Reese Witherspoon: « assez » des rôles « ingrats » pour des actrices « incroyables »

Reese Witherspoon © Reuters

Reese Witherspoon en a « assez ». La star de « Big Little Lies », avec également Nicole Kidman, Shailene Woodley et Laura Dern, ne supporte plus de voir à l’écran des « femmes au talent incroyable » ne jouer que des « épouses ou petites amies avec des rôles ingrats ».

« Les choses doivent changer. Nous devons commencer à voir à l’écran les femmes telles qu’elles sont réellement », et pas seulement « dans des salles de cinéma avec des films à budgets minuscules », a déclaré la vedette et co-productrice de « Big Little Lies », la nouvelle série de HBO, samedi lors d’une journée presse à Pasadena (ouest des Etats-Unis).

Dans cette adaptation d’un roman à succès éponyme, elle retrouve le cinéaste québécois Jean-Marc Vallée, acclamé pour le film oscarisé « Dallas Buyers Club » et avec qui elle avait déjà fait équipe sur « Wild ».

« Nous devons voir à l’écran les vraies expériences des femmes, qu’elles incluent la violence conjugale, les agressions sexuelles, la maternité, les histoires d’amour, les infidélités ou les divorces », a insisté la comédienne de 40 ans, qui a commencé sa carrière à l’adolescence.

Hollywood est régulièrement accusé de ne pas donner assez de rôles substantiels aux femmes, particulièrement celles qui ont plus de 35 ans.

Le rapport 2016 sur la diversité à Hollywood de l’université californienne UCLA, référence sur le sujet, souligne d’ailleurs que la place des femmes dans l’industrie américaine du film régresse.

« Big Little Lies », l’une des séries les plus attendues de la saison, dont le scénario est signé David E. Kelley (« Ally McBeal », « Goliath ») est la première participation importante de Reese Witherspoon à une production télévisuelle.
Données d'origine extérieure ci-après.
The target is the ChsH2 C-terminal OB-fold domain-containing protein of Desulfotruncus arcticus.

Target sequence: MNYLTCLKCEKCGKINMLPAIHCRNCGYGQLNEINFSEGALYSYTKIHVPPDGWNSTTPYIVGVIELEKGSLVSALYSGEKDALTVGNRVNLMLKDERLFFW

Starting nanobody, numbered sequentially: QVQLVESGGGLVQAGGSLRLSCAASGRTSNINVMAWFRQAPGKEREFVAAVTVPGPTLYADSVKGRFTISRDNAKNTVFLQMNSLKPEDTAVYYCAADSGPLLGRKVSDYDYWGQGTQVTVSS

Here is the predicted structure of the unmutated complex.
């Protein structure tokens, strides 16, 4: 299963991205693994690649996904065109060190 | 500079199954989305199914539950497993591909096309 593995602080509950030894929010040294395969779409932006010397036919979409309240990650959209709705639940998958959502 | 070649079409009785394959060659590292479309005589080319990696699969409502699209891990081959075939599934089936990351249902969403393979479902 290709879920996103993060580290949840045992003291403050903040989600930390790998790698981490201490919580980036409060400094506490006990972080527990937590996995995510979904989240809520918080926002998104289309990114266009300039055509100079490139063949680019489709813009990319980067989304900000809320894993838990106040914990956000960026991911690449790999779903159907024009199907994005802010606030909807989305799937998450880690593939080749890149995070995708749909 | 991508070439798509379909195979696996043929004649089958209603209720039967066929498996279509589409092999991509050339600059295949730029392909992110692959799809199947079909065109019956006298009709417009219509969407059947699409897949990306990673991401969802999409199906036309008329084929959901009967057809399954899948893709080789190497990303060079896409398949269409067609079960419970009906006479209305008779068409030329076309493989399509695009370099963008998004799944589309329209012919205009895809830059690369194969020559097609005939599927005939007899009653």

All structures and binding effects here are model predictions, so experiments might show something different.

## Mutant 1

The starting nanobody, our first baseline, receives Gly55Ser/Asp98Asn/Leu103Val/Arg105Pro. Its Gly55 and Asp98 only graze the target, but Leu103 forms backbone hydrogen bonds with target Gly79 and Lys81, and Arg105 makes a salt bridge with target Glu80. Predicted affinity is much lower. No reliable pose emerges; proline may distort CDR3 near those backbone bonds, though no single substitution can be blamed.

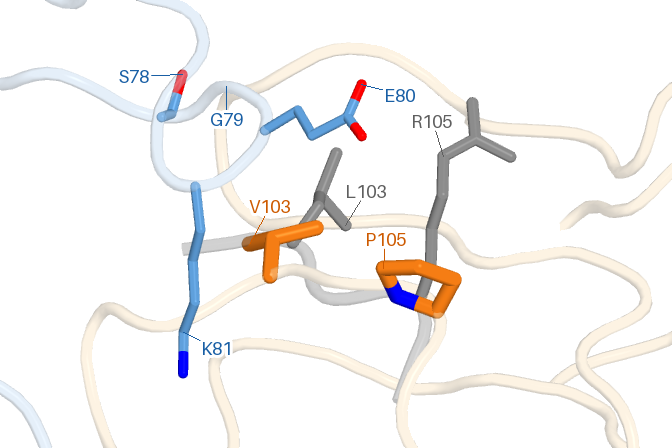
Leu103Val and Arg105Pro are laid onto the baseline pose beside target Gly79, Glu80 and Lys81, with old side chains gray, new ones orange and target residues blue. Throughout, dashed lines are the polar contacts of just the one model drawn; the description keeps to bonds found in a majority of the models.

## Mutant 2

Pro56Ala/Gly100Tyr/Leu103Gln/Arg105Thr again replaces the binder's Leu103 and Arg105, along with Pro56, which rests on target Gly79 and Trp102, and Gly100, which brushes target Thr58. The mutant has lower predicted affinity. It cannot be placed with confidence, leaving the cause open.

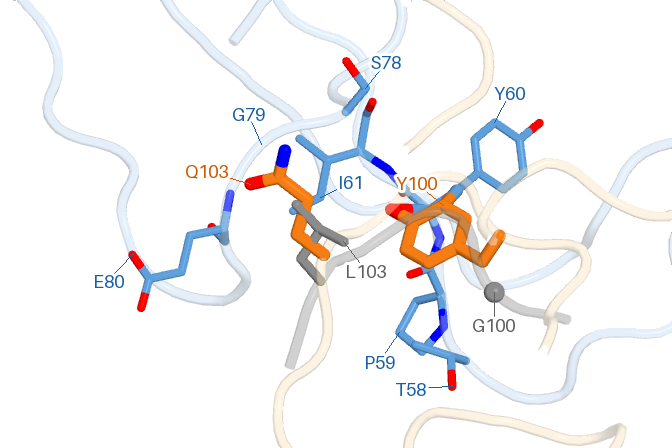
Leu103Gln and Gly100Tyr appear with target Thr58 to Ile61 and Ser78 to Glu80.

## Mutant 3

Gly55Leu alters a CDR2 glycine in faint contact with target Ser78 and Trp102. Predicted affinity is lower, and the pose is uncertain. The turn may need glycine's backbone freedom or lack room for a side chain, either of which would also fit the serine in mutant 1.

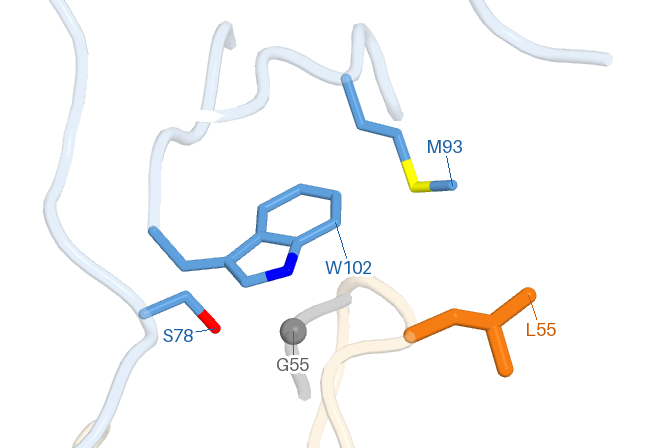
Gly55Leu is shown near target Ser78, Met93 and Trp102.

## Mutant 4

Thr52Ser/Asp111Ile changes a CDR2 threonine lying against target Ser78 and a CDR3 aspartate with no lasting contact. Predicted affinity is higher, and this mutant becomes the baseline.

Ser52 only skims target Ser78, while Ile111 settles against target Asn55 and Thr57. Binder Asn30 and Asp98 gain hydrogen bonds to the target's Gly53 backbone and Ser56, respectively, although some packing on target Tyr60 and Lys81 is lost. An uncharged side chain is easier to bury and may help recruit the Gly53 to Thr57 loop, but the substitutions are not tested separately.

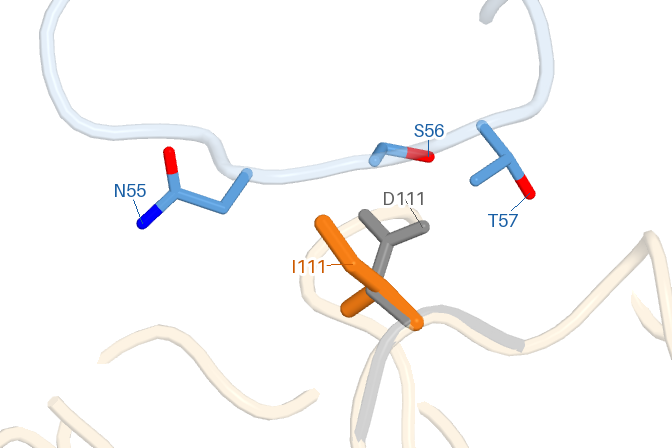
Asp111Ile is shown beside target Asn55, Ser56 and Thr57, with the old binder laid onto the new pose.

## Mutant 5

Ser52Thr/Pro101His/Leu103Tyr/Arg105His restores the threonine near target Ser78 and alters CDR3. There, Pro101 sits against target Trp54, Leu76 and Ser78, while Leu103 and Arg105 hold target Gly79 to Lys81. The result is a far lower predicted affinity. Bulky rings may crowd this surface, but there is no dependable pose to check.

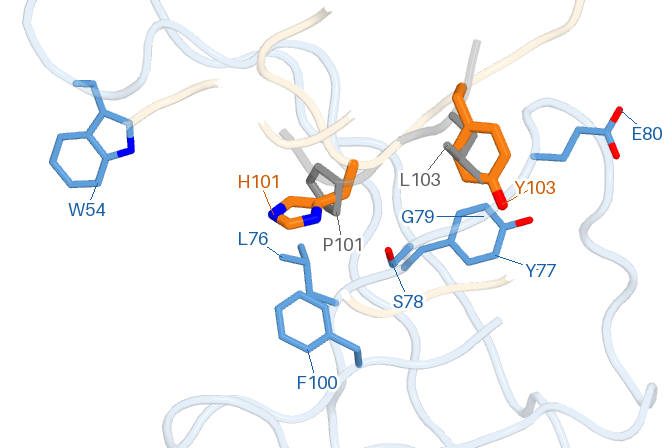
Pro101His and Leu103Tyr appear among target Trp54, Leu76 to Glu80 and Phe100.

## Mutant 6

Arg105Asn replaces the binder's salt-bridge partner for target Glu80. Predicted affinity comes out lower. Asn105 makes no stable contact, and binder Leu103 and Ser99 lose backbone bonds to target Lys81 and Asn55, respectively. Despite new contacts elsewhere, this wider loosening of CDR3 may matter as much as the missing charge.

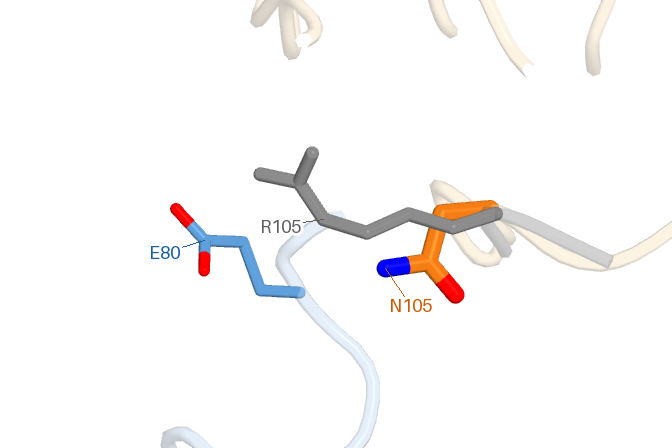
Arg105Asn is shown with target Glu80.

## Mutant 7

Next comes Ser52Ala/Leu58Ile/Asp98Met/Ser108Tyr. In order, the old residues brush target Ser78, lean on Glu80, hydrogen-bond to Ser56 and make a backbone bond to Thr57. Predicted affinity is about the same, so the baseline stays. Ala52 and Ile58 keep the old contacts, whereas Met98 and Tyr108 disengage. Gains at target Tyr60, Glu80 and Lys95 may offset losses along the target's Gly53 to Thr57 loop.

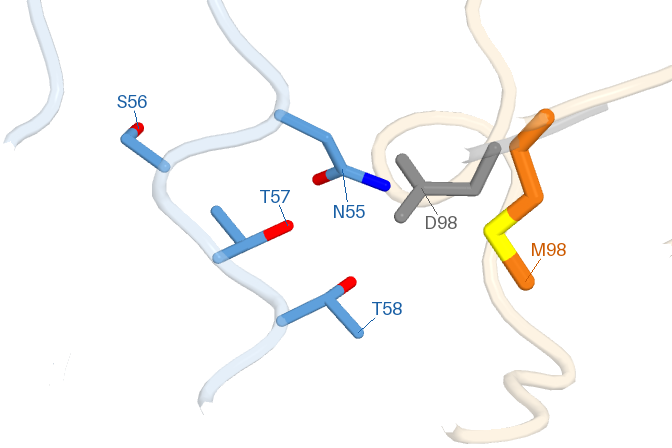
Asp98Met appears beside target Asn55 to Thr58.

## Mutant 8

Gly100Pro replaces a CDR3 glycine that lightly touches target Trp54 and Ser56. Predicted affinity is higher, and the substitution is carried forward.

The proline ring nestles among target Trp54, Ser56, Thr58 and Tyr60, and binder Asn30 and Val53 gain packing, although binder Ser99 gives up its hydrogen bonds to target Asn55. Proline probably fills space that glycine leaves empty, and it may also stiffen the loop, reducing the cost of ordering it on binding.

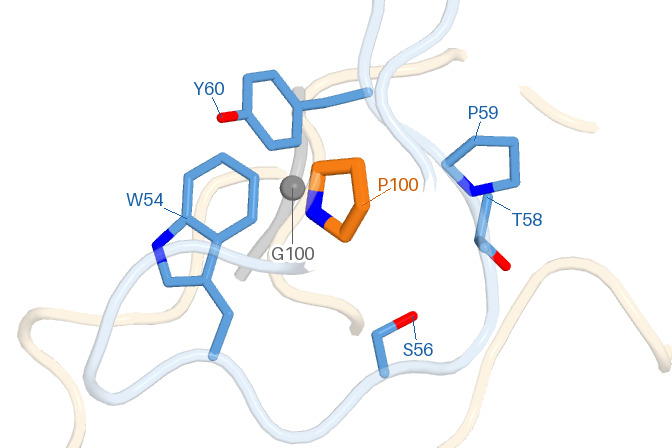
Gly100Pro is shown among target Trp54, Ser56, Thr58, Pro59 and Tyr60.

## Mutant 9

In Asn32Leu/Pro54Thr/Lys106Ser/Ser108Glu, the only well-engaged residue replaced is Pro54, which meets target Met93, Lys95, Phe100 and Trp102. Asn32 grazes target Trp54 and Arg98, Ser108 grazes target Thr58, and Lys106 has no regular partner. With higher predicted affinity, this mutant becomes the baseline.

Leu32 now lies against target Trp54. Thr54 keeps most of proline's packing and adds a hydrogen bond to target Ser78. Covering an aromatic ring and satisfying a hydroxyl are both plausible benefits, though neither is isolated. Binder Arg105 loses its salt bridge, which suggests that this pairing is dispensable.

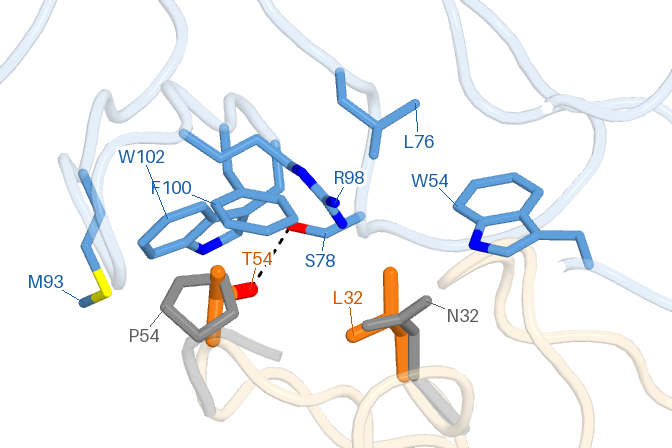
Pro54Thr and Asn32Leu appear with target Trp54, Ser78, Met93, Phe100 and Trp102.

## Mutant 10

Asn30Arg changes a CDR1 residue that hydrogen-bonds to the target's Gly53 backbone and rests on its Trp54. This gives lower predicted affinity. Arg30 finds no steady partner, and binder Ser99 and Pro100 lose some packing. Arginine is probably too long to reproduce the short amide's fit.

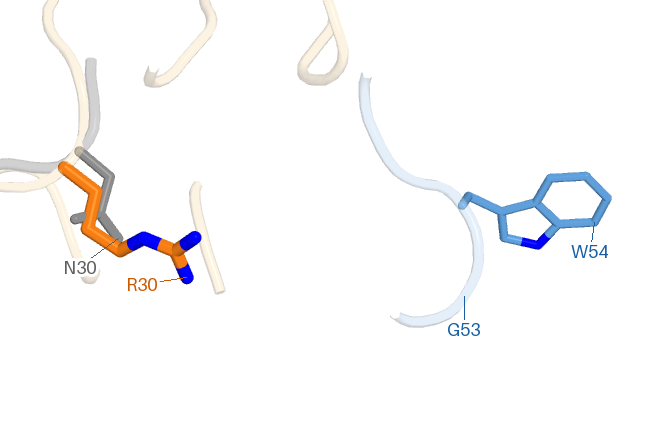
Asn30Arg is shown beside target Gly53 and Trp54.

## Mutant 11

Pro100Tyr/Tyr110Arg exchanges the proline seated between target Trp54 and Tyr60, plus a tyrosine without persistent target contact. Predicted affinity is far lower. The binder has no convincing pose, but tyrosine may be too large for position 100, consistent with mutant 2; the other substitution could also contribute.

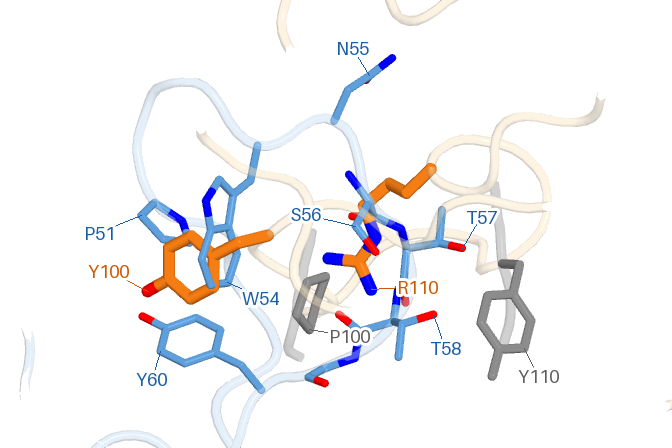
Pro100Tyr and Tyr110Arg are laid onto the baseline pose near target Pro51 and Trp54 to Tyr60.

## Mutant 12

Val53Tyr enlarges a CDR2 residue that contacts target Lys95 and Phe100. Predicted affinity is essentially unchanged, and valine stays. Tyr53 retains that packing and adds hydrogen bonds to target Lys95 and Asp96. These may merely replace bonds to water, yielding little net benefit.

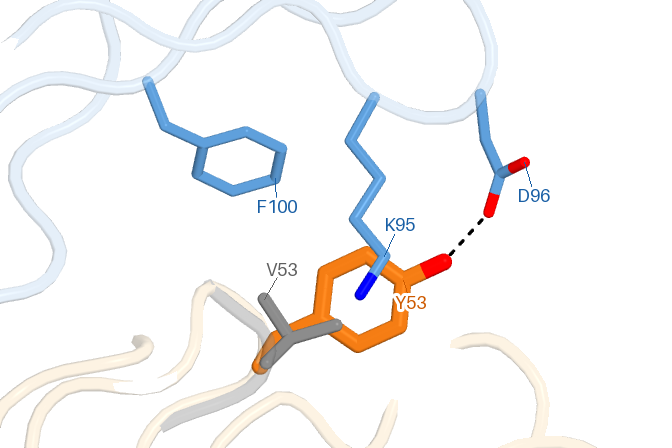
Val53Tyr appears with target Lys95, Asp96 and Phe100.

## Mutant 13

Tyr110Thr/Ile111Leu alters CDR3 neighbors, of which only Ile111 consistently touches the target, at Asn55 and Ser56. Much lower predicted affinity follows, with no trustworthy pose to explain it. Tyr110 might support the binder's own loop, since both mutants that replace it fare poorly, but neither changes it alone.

En plus d’être une des actrices les plus en vue à Hollywood, la comédienne oscarisée pour « Walk the line » est devenue une productrice de premier plan qui s’est donné pour mission de développer des films avec des rôles principaux féminins, comme ceux du film multiprimé « Gone Girl ».

Elle a raconté s’être retrouvée régulièrement pendant des années la seule femme sur les plateaux de tournage, parlant de « syndrome de la Schtroumpfette », une tendance des oeuvres de fiction à ne comprendre qu’un seul personnage féminin.

« Big Little Lies », dont le premier épisode sera diffusé le 19 février, suit un groupe de mères d’élèves d’une école primaire qui se retrouvent liées par un meurtre.

« C’est si rare de trouver cinq rôles au sein d’un même texte et de toutes mourir d’envie de les jouer », a renchéri Nicole Kidman, 49 ans, co-vedette de la mini-série en sept épisodes, dont laquelle jouent aussi Zoë Kravitz et Alexander Skarsgard.

La mini-série a été tournée à Monterey sur la côte californienne (ouest des Etats-Unis), près des côtes accidentées de Big Sur. Le réalisateur Jean-Marc Vallée a souligné que l’Océan Pacifique, « violent, furieux, était une belle représentation », et un symbole du dénouement de l’intrigue.